Sie können dazu beitragen, Komplikationen zu reduzieren, wenn Sie:

  • Vermeiden Sie heißes oder feuchtes Wetter.
  • Begrenzen Sie Stresssituationen.
  • Verzichten Sie auf lange Autofahrten.
  • Versuchen Sie, keine volle Blase zu haben.

Sie sollten auch regelmäßig von Ihrem Arzt überwacht werden. Sie sollten Folgendes überprüfen:

  • Blutdruck.
  • Augen.
  • Nierenfunktion.
  • Atmungsfunktion.
  • Wirbelsäule.

Eine Notiz von Swip Health

Familiäre Dysautonomie (FD) ist eine seltene genetische Erkrankung, die Ihr Nervensystem beeinträchtigt. FD kann sich auf unwillkürliche Handlungen wie Atmung, Verdauung, Tränenbildung, Regulierung des Blutdrucks und der Körpertemperatur sowie Speichelfluss auswirken.
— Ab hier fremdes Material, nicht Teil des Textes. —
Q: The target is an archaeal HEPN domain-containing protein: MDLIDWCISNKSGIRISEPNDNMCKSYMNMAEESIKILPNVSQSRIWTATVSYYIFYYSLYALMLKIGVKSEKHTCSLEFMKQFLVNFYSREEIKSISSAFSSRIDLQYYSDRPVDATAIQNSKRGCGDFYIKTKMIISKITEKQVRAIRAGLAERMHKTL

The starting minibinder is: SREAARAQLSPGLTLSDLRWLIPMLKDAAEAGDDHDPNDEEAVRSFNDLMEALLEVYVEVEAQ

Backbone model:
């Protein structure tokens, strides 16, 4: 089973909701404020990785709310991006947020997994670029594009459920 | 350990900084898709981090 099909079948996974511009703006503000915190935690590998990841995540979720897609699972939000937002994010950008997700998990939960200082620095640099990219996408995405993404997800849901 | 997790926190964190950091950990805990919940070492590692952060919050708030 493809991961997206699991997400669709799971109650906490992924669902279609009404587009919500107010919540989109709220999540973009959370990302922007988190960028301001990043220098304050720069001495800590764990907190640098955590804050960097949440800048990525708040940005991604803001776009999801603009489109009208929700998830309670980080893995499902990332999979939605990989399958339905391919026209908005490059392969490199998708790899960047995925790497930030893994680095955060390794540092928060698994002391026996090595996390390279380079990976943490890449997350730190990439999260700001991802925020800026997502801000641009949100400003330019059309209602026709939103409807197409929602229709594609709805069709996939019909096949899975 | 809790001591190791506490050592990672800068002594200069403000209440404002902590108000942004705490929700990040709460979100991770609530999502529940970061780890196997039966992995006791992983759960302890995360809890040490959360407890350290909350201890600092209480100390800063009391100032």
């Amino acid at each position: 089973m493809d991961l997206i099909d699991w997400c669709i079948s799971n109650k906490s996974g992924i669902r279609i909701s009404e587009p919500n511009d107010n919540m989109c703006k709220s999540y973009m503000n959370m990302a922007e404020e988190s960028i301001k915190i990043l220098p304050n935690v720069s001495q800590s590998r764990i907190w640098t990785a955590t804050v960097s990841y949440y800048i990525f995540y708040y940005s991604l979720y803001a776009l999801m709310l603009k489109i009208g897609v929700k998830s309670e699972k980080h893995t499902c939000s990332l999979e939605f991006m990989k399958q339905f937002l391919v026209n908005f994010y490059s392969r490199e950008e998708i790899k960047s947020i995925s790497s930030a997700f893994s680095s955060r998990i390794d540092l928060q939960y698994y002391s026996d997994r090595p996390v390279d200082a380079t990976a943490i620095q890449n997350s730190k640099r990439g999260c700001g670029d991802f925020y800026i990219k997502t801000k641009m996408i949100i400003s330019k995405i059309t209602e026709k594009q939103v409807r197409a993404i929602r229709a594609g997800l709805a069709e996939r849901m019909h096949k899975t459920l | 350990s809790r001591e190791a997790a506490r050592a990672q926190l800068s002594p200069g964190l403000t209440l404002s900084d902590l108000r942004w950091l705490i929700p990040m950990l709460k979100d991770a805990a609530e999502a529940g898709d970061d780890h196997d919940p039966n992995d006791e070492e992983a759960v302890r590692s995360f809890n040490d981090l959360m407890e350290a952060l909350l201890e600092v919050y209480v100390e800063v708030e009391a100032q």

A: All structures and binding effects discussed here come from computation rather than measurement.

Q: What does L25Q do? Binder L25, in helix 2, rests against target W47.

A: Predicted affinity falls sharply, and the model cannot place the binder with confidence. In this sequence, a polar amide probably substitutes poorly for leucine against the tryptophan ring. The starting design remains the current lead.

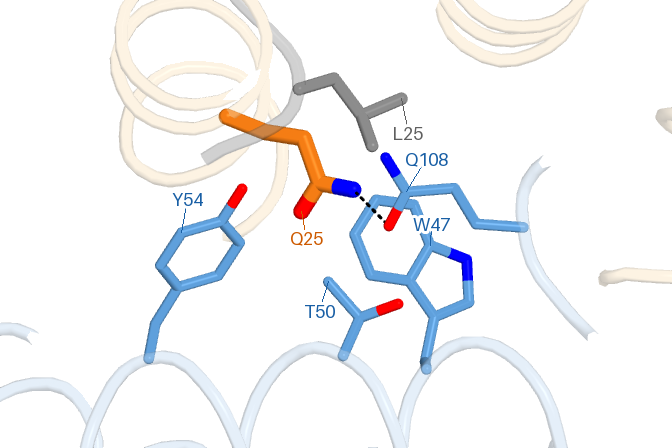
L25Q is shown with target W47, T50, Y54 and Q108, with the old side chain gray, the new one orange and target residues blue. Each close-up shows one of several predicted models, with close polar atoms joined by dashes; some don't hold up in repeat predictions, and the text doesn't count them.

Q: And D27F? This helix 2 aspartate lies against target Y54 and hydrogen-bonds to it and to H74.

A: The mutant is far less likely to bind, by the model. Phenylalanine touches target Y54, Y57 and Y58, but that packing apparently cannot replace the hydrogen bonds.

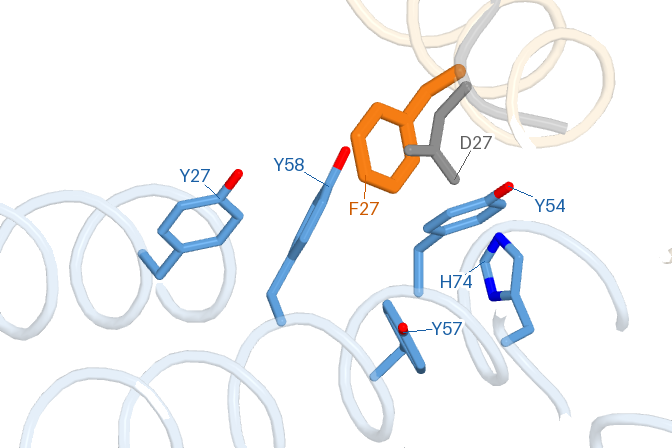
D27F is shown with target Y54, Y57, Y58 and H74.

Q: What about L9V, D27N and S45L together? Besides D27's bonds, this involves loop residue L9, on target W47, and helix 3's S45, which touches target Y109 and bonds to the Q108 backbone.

FD kann auch Ihr Geschmacksvermögen und Ihre Schmerz- und Temperaturempfindlichkeit beeinträchtigen. Obwohl es keine Heilung für FD gibt, konzentrieren sich Behandlungen wie Medikamente, Therapie und Operation auf die Linderung Ihrer Symptome. Menschen mit familiärer Dysautonomie haben eine verkürzte Lebenserwartung, können aber bei richtiger Behandlung ein erfülltes Leben führen.